La letrada añadió que este criterio “es especialmente delicado” para empresas que operan con redes amplias de colaboradores, porque un patrón común detectado en pocos casos puede provocar liquidaciones masivas con efectos retroactivos de hasta cuatro años, como sucedió aquí.
Los autónomos económicamente dependientes no son falsos autónomos
Para Otero, el marco actual requiere una reforma legislativa que establezca “criterios precisos y objetivos” y que contemple “figuras intermedias o estatutos especiales” adaptados a nuevas realidades productivas. El objetivo sería “ofrecer mayor certeza a empresas y trabajadores, y reducir la litigiosidad mediante líneas rojas claras cuyo cruce determine automáticamente la existencia de relación laboral”.
Ara coincidió en que las figuras intermedias pueden ser útiles, pero recordó que ya existe el Trabajador Autónomo Económicamente Dependiente (TRADE), pensado para quienes obtienen al menos el 75% de sus ingresos de un único cliente.

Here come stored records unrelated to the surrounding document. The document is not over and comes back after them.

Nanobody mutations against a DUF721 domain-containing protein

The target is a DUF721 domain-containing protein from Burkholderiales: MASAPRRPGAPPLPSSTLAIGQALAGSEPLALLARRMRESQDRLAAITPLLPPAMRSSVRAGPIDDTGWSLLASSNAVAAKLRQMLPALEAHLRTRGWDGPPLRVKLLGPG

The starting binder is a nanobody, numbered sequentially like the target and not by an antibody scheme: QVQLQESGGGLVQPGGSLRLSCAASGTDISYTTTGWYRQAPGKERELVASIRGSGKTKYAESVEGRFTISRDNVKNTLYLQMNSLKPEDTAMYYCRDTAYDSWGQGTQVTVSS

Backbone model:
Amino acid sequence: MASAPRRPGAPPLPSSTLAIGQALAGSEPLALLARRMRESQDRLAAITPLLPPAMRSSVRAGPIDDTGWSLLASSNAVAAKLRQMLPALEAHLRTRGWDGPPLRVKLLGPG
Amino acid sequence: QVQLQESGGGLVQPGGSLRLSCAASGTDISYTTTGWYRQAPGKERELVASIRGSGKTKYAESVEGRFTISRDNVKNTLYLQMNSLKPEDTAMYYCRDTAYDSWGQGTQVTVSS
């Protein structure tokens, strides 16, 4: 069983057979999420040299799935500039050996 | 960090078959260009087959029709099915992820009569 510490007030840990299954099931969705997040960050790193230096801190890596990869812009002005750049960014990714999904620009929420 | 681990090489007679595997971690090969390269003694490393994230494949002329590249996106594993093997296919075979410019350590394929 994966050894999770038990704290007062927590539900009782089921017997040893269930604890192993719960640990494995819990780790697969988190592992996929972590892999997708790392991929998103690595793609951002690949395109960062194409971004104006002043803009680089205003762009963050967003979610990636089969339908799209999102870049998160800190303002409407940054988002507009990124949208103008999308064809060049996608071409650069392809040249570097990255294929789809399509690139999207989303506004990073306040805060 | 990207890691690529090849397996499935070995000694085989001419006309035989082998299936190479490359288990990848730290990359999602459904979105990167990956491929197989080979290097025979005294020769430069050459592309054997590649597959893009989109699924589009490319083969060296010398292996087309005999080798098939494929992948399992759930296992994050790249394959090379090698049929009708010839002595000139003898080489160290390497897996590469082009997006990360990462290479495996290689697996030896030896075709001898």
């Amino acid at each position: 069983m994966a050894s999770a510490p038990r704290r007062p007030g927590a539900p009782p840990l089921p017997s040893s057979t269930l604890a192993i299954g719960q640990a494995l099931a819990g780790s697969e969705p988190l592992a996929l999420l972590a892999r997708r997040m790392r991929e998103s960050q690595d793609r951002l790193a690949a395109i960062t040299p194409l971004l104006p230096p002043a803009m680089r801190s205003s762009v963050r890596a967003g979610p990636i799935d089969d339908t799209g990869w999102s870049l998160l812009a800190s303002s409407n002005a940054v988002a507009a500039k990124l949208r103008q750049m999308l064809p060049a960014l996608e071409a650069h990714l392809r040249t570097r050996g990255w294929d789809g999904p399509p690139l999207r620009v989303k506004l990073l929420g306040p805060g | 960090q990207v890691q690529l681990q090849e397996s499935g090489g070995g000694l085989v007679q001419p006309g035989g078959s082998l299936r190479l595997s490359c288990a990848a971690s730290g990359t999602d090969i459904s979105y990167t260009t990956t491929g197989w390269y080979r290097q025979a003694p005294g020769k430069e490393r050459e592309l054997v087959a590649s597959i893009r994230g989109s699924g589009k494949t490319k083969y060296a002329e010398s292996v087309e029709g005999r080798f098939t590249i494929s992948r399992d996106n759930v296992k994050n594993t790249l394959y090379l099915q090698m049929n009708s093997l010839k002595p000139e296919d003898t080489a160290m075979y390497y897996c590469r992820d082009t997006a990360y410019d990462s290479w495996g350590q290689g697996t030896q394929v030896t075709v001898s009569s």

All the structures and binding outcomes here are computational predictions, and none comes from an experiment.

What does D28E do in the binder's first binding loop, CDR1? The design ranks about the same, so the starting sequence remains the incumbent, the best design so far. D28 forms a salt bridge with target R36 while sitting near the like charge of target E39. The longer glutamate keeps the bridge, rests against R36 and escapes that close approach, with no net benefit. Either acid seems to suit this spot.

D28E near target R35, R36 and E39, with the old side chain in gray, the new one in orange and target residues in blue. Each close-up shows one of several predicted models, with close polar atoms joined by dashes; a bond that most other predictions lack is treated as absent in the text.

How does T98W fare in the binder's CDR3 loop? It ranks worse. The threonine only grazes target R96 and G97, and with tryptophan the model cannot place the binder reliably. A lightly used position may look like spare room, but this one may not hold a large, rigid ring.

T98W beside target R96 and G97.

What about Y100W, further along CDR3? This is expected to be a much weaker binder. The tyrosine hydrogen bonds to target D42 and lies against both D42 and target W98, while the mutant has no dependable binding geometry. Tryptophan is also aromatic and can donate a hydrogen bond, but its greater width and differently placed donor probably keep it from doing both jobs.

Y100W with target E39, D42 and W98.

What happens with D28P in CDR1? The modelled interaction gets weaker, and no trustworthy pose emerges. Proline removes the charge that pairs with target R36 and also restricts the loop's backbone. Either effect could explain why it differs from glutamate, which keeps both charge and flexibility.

En estos supuestos, se trata de “una vía que podría evitar muchos litigios” aunque no el caso de Engel & Völkers, donde “no se cumplirían sus condiciones”, puntualizó
Sin embargo, este abogado explicó que en otros sectores, como el del reparto tradicional a diferencia de las plataformas virtuales, “sí encaja” ya que la diferencia reside en que primeras cuentan con autorización administrativa para operar y, en muchos casos, con las furgonetas, lo que justifica un encaje legal distinto.
La sentencia contra Engel & Völkers es un aviso de que la Inspección de Trabajo y los tribunales están estrechando el cerco sobre la contratación fraudulenta de autónomos.
El uso de esta figura para reducir costes laborales y ganar ventaja competitiva ya no sólo implica sanciones económicas, sino también un riesgo reputacional que puede poner en entredicho el modelo de negocio de cualquier compañía, desde las más grandes hasta las más pequeñas.